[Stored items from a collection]
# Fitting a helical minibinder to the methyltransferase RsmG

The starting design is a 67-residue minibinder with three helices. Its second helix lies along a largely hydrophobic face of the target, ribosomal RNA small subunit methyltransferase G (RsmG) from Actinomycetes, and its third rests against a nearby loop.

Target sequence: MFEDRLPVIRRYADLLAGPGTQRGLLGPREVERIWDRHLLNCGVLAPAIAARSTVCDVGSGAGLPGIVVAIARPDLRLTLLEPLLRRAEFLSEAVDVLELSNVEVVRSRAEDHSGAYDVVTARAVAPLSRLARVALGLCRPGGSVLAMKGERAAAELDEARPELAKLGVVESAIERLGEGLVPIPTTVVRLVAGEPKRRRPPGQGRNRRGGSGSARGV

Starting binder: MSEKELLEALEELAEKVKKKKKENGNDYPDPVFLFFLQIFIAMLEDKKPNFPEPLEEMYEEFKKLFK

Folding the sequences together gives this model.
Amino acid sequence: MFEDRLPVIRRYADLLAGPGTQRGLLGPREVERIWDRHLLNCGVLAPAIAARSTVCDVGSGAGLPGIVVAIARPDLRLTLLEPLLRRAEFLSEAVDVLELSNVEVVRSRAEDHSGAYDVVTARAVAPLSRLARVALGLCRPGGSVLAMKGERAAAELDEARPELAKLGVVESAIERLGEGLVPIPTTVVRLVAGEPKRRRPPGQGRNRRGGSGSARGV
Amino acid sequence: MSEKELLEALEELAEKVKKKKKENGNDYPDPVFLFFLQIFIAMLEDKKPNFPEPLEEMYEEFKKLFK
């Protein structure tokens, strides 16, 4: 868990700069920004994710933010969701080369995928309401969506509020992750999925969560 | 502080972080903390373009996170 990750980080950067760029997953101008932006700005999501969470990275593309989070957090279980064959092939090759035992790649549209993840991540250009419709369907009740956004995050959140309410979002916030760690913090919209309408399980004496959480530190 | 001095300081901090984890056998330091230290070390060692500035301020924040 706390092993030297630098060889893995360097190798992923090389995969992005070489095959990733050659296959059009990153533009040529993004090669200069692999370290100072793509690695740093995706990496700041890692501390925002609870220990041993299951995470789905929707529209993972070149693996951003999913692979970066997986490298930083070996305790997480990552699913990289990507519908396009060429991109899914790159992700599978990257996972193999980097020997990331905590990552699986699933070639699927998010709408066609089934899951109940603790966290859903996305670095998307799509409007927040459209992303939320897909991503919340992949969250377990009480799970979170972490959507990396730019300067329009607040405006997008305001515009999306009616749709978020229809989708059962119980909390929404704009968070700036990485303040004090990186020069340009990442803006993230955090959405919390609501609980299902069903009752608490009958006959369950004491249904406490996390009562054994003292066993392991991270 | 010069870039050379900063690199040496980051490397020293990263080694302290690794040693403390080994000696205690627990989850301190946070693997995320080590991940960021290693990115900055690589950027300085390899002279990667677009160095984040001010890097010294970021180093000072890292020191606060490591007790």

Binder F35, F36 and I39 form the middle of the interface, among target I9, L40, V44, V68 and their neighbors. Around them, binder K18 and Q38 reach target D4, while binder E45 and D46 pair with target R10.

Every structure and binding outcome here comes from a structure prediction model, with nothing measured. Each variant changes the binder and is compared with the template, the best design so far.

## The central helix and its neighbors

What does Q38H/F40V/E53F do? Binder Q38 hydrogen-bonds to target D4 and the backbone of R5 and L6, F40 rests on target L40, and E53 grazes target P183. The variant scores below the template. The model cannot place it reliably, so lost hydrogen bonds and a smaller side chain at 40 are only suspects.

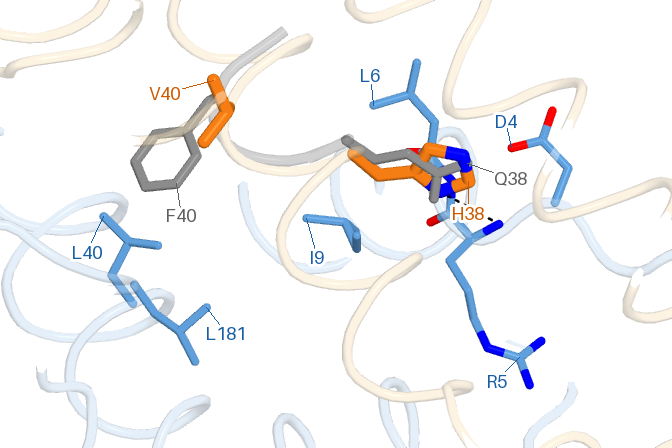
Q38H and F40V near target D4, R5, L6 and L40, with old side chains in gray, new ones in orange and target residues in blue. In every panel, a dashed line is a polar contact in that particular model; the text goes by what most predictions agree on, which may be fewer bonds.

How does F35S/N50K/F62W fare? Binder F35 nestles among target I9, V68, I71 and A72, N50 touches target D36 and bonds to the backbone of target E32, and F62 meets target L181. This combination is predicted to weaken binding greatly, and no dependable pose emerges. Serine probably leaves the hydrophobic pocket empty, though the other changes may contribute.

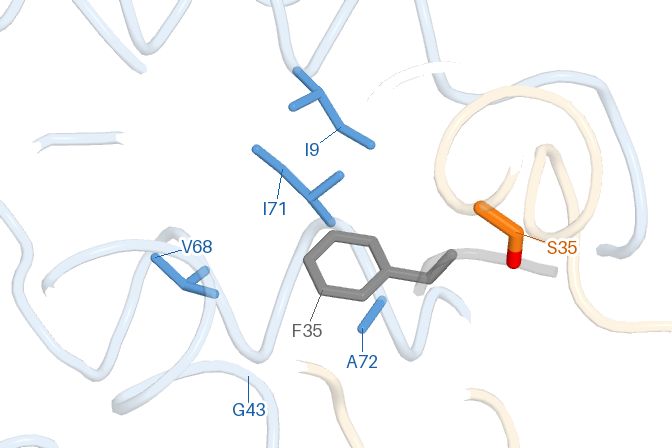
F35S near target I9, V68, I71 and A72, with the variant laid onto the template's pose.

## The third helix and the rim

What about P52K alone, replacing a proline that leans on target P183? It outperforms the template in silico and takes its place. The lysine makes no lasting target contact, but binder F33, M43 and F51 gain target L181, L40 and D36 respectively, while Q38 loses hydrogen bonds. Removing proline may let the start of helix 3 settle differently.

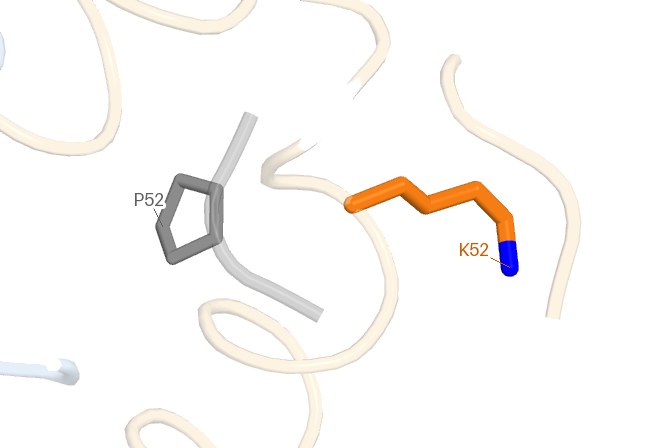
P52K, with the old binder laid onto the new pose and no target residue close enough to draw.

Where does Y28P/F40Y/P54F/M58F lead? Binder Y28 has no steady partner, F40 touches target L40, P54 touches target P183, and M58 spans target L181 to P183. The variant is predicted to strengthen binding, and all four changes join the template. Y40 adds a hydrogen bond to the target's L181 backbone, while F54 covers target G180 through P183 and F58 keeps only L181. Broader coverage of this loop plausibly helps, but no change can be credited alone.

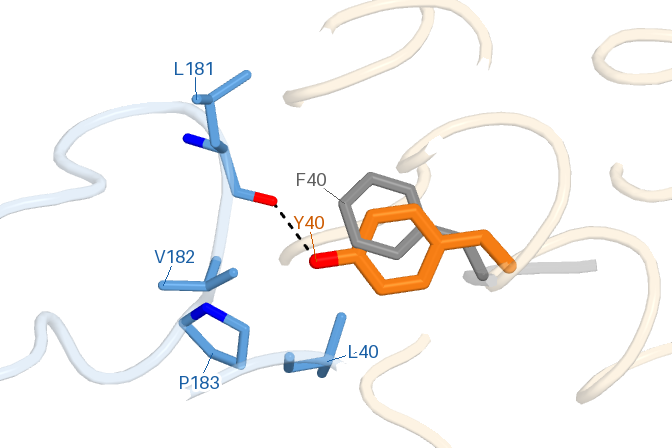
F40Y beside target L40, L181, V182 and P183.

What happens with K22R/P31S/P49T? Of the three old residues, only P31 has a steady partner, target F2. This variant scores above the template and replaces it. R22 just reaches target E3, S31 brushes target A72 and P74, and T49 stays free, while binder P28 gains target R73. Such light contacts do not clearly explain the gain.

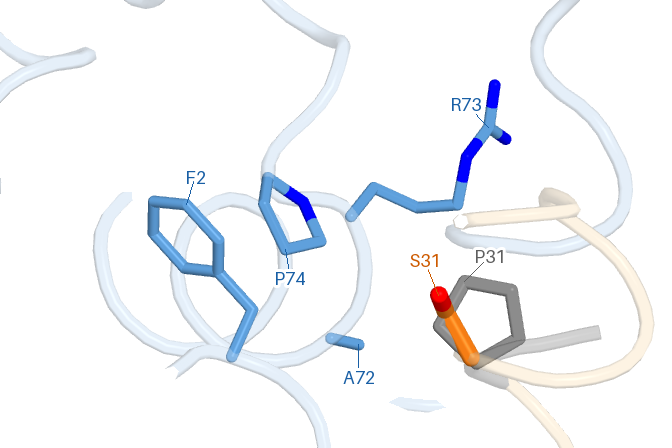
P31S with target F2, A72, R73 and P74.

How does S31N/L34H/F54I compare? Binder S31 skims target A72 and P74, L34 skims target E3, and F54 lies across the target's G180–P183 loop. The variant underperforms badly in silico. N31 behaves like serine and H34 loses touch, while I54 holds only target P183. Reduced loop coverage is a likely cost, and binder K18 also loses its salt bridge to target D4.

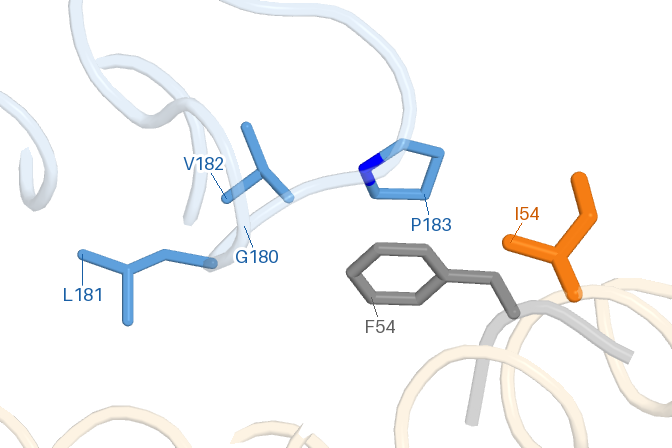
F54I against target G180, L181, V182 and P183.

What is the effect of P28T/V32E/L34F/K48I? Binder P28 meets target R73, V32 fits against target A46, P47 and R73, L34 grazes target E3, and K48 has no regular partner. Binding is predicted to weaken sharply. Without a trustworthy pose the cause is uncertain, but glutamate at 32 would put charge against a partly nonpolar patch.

- [DESCRIPTION OF THE TASK]: Reproduce the entries above exactly. Do not include the images.

- [RESPONSE AREA]:
# Fitting a helical minibinder to the methyltransferase RsmG

The starting design is a 67-residue minibinder with three helices. Its second helix lies along a largely hydrophobic face of the target, ribosomal RNA small subunit methyltransferase G (RsmG) from Actinomycetes, and its third rests against a nearby loop.

Target sequence: MFEDRLPVIRRYADLLAGPGTQRGLLGPREVERIWDRHLLNCGVLAPAIAARSTVCDVGSGAGLPGIVVAIARPDLRLTLLEPLLRRAEFLSEAVDVLELSNVEVVRSRAEDHSGAYDVVTARAVAPLSRLARVALGLCRPGGSVLAMKGERAAAELDEARPELAKLGVVESAIERLGEGLVPIPTTVVRLVAGEPKRRRPPGQGRNRRGGSGSARGV

Starting binder: MSEKELLEALEELAEKVKKKKKENGNDYPDPVFLFFLQIFIAMLEDKKPNFPEPLEEMYEEFKKLFK

Folding the sequences together gives this model.
Amino acid sequence: MFEDRLPVIRRYADLLAGPGTQRGLLGPREVERIWDRHLLNCGVLAPAIAARSTVCDVGSGAGLPGIVVAIARPDLRLTLLEPLLRRAEFLSEAVDVLELSNVEVVRSRAEDHSGAYDVVTARAVAPLSRLARVALGLCRPGGSVLAMKGERAAAELDEARPELAKLGVVESAIERLGEGLVPIPTTVVRLVAGEPKRRRPPGQGRNRRGGSGSARGV
Amino acid sequence: MSEKELLEALEELAEKVKKKKKENGNDYPDPVFLFFLQIFIAMLEDKKPNFPEPLEEMYEEFKKLFK
């Protein structure tokens, strides 16, 4: 868990700069920004994710933010969701080369995928309401969506509020992750999925969560 | 502080972080903390373009996170 990750980080950067760029997953101008932006700005999501969470990275593309989070957090279980064959092939090759035992790649549209993840991540250009419709369907009740956004995050959140309410979002916030760690913090919209309408399980004496959480530190 | 001095300081901090984890056998330091230290070390060692500035301020924040 706390092993030297630098060889893995360097190798992923090389995969992005070489095959990733050659296959059009990153533009040529993004090669200069692999370290100072793509690695740093995706990496700041890692501390925002609870220990041993299951995470789905929707529209993972070149693996951003999913692979970066997986490298930083070996305790997480990552699913990289990507519908396009060429991109899914790159992700599978990257996972193999980097020997990331905590990552699986699933070639699927998010709408066609089934899951109940603790966290859903996305670095998307799509409007927040459209992303939320897909991503919340992949969250377990009480799970979170972490959507990396730019300067329009607040405006997008305001515009999306009616749709978020229809989708059962119980909390929404704009968070700036990485303040004090990186020069340009990442803006993230955090959405919390609501609980299902069903009752608490009958006959369950004491249904406490996390009562054994003292066993392991991270 | 010069870039050379900063690199040496980051490397020293990263080694302290690794040693403390080994000696205690627990989850301190946070693997995320080590991940960021290693990115900055690589950027300085390899002279990667677009160095984040001010890097010294970021180093000072890292020191606060490591007790």

Binder F35, F36 and I39 form the middle of the interface, among target I9, L40, V44, V68 and their neighbors. Around them, binder K18 and Q38 reach target D4, while binder E45 and D46 pair with target R10.

Every structure and binding outcome here comes from a structure prediction model, with nothing measured. Each variant changes the binder and is compared with the template, the best design so far.

## The central helix and its neighbors

What does Q38H/F40V/E53F do? Binder Q38 hydrogen-bonds to target D4 and the backbone of R5 and L6, F40 rests on target L40, and E53 grazes target P183. The variant scores below the template. The model cannot place it reliably, so lost hydrogen bonds and a smaller side chain at 40 are only suspects.

Q38H and F40V near target D4, R5, L6 and L40, with old side chains in gray, new ones in orange and target residues in blue. In every panel, a dashed line is a polar contact in that particular model; the text goes by what most predictions agree on, which may be fewer bonds.

How does F35S/N50K/F62W fare? Binder F35 nestles among target I9, V68, I71 and A72, N50 touches target D36 and bonds to the backbone of target E32, and F62 meets target L181. This combination is predicted to weaken binding greatly, and no dependable pose emerges. Serine probably leaves the hydrophobic pocket empty, though the other changes may contribute.

F35S near target I9, V68, I71 and A72, with the variant laid onto the template's pose.

## The third helix and the rim

What about P52K alone, replacing a proline that leans on target P183? It outperforms the template in silico and takes its place. The lysine makes no lasting target contact, but binder F33, M43 and F51 gain target L181, L40 and D36 respectively, while Q38 loses hydrogen bonds. Removing proline may let the start of helix 3 settle differently.

P52K, with the old binder laid onto the new pose and no target residue close enough to draw.

Where does Y28P/F40Y/P54F/M58F lead? Binder Y28 has no steady partner, F40 touches target L40, P54 touches target P183, and M58 spans target L181 to P183. The variant is predicted to strengthen binding, and all four changes join the template. Y40 adds a hydrogen bond to the target's L181 backbone, while F54 covers target G180 through P183 and F58 keeps only L181. Broader coverage of this loop plausibly helps, but no change can be credited alone.

F40Y beside target L40, L181, V182 and P183.

What happens with K22R/P31S/P49T? Of the three old residues, only P31 has a steady partner, target F2. This variant scores above the template and replaces it. R22 just reaches target E3, S31 brushes target A72 and P74, and T49 stays free, while binder P28 gains target R73. Such light contacts do not clearly explain the gain.

P31S with target F2, A72, R73 and P74.

How does S31N/L34H/F54I compare? Binder S31 skims target A72 and P74, L34 skims target E3, and F54 lies across the target's G180–P183 loop. The variant underperforms badly in silico. N31 behaves like serine and H34 loses touch, while I54 holds only target P183. Reduced loop coverage is a likely cost, and binder K18 also loses its salt bridge to target D4.

F54I against target G180, L181, V182 and P183.

What is the effect of P28T/V32E/L34F/K48I? Binder P28 meets target R73, V32 fits against target A46, P47 and R73, L34 grazes target E3, and K48 has no regular partner. Binding is predicted to weaken sharply. Without a trustworthy pose the cause is uncertain, but glutamate at 32 would put charge against a partly nonpolar patch.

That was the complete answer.